== RECORDS SHOWN ==
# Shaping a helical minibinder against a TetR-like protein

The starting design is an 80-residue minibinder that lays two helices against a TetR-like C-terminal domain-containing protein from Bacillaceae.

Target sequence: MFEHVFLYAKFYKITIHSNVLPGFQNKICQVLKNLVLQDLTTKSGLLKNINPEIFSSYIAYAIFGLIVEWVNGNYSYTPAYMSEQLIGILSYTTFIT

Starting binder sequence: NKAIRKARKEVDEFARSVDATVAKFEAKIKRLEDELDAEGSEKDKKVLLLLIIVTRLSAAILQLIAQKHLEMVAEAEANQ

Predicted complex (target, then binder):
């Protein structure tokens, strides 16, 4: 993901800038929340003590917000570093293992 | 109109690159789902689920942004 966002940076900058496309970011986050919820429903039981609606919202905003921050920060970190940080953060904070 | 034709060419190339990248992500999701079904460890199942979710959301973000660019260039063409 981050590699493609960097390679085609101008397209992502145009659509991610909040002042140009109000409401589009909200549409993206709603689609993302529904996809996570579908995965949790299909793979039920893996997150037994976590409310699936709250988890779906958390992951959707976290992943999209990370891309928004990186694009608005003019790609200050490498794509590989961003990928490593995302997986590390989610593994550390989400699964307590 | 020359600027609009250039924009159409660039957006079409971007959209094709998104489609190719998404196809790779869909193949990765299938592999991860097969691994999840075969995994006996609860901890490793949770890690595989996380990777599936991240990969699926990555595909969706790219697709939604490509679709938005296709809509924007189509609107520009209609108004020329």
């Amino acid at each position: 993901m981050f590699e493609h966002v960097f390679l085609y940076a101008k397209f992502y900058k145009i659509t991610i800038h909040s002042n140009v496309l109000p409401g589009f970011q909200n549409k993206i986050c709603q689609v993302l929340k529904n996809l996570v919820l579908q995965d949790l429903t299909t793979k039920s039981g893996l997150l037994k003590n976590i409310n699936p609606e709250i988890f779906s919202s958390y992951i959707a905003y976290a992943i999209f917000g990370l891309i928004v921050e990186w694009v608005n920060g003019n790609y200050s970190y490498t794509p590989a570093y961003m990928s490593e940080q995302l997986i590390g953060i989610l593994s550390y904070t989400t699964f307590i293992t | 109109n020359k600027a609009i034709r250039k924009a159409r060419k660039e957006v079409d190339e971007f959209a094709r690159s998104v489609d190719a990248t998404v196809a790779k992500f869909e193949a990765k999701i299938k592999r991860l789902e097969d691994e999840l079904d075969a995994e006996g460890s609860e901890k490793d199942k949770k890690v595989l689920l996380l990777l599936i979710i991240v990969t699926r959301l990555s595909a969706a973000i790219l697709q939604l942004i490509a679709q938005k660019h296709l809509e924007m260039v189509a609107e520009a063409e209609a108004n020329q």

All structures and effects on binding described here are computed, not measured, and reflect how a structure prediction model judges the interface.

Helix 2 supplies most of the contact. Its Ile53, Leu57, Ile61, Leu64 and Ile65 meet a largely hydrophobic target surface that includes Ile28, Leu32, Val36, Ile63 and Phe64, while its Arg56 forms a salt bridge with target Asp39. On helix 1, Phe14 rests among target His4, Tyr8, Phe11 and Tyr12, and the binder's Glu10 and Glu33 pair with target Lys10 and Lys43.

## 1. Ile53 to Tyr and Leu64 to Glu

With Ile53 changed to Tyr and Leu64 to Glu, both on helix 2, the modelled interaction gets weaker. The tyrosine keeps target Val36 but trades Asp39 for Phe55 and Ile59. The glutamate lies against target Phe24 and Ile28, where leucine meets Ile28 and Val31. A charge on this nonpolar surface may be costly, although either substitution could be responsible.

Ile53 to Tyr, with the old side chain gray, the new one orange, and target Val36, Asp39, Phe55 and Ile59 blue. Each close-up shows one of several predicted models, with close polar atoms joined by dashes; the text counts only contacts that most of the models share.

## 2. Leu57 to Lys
===
• [EXERCISE INSTRUCTIONS]:
Transcribe the data above exactly as it reads.

• [RESPONSE BELOW]:
# Shaping a helical minibinder against a TetR-like protein

The starting design is an 80-residue minibinder that lays two helices against a TetR-like C-terminal domain-containing protein from Bacillaceae.

Target sequence: MFEHVFLYAKFYKITIHSNVLPGFQNKICQVLKNLVLQDLTTKSGLLKNINPEIFSSYIAYAIFGLIVEWVNGNYSYTPAYMSEQLIGILSYTTFIT

Starting binder sequence: NKAIRKARKEVDEFARSVDATVAKFEAKIKRLEDELDAEGSEKDKKVLLLLIIVTRLSAAILQLIAQKHLEMVAEAEANQ

Predicted complex (target, then binder):
């Protein structure tokens, strides 16, 4: 993901800038929340003590917000570093293992 | 109109690159789902689920942004 966002940076900058496309970011986050919820429903039981609606919202905003921050920060970190940080953060904070 | 034709060419190339990248992500999701079904460890199942979710959301973000660019260039063409 981050590699493609960097390679085609101008397209992502145009659509991610909040002042140009109000409401589009909200549409993206709603689609993302529904996809996570579908995965949790299909793979039920893996997150037994976590409310699936709250988890779906958390992951959707976290992943999209990370891309928004990186694009608005003019790609200050490498794509590989961003990928490593995302997986590390989610593994550390989400699964307590 | 020359600027609009250039924009159409660039957006079409971007959209094709998104489609190719998404196809790779869909193949990765299938592999991860097969691994999840075969995994006996609860901890490793949770890690595989996380990777599936991240990969699926990555595909969706790219697709939604490509679709938005296709809509924007189509609107520009209609108004020329």
């Amino acid at each position: 993901m981050f590699e493609h966002v960097f390679l085609y940076a101008k397209f992502y900058k145009i659509t991610i800038h909040s002042n140009v496309l109000p409401g589009f970011q909200n549409k993206i986050c709603q689609v993302l929340k529904n996809l996570v919820l579908q995965d949790l429903t299909t793979k039920s039981g893996l997150l037994k003590n976590i409310n699936p609606e709250i988890f779906s919202s958390y992951i959707a905003y976290a992943i999209f917000g990370l891309i928004v921050e990186w694009v608005n920060g003019n790609y200050s970190y490498t794509p590989a570093y961003m990928s490593e940080q995302l997986i590390g953060i989610l593994s550390y904070t989400t699964f307590i293992t | 109109n020359k600027a609009i034709r250039k924009a159409r060419k660039e957006v079409d190339e971007f959209a094709r690159s998104v489609d190719a990248t998404v196809a790779k992500f869909e193949a990765k999701i299938k592999r991860l789902e097969d691994e999840l079904d075969a995994e006996g460890s609860e901890k490793d199942k949770k890690v595989l689920l996380l990777l599936i979710i991240v990969t699926r959301l990555s595909a969706a973000i790219l697709q939604l942004i490509a679709q938005k660019h296709l809509e924007m260039v189509a609107e520009a063409e209609a108004n020329q």

All structures and effects on binding described here are computed, not measured, and reflect how a structure prediction model judges the interface.

Helix 2 supplies most of the contact. Its Ile53, Leu57, Ile61, Leu64 and Ile65 meet a largely hydrophobic target surface that includes Ile28, Leu32, Val36, Ile63 and Phe64, while its Arg56 forms a salt bridge with target Asp39. On helix 1, Phe14 rests among target His4, Tyr8, Phe11 and Tyr12, and the binder's Glu10 and Glu33 pair with target Lys10 and Lys43.

## 1. Ile53 to Tyr and Leu64 to Glu

With Ile53 changed to Tyr and Leu64 to Glu, both on helix 2, the modelled interaction gets weaker. The tyrosine keeps target Val36 but trades Asp39 for Phe55 and Ile59. The glutamate lies against target Phe24 and Ile28, where leucine meets Ile28 and Val31. A charge on this nonpolar surface may be costly, although either substitution could be responsible.

Ile53 to Tyr, with the old side chain gray, the new one orange, and target Val36, Asp39, Phe55 and Ile59 blue. Each close-up shows one of several predicted models, with close polar atoms joined by dashes; the text counts only contacts that most of the models share.

## 2. Leu57 to Lys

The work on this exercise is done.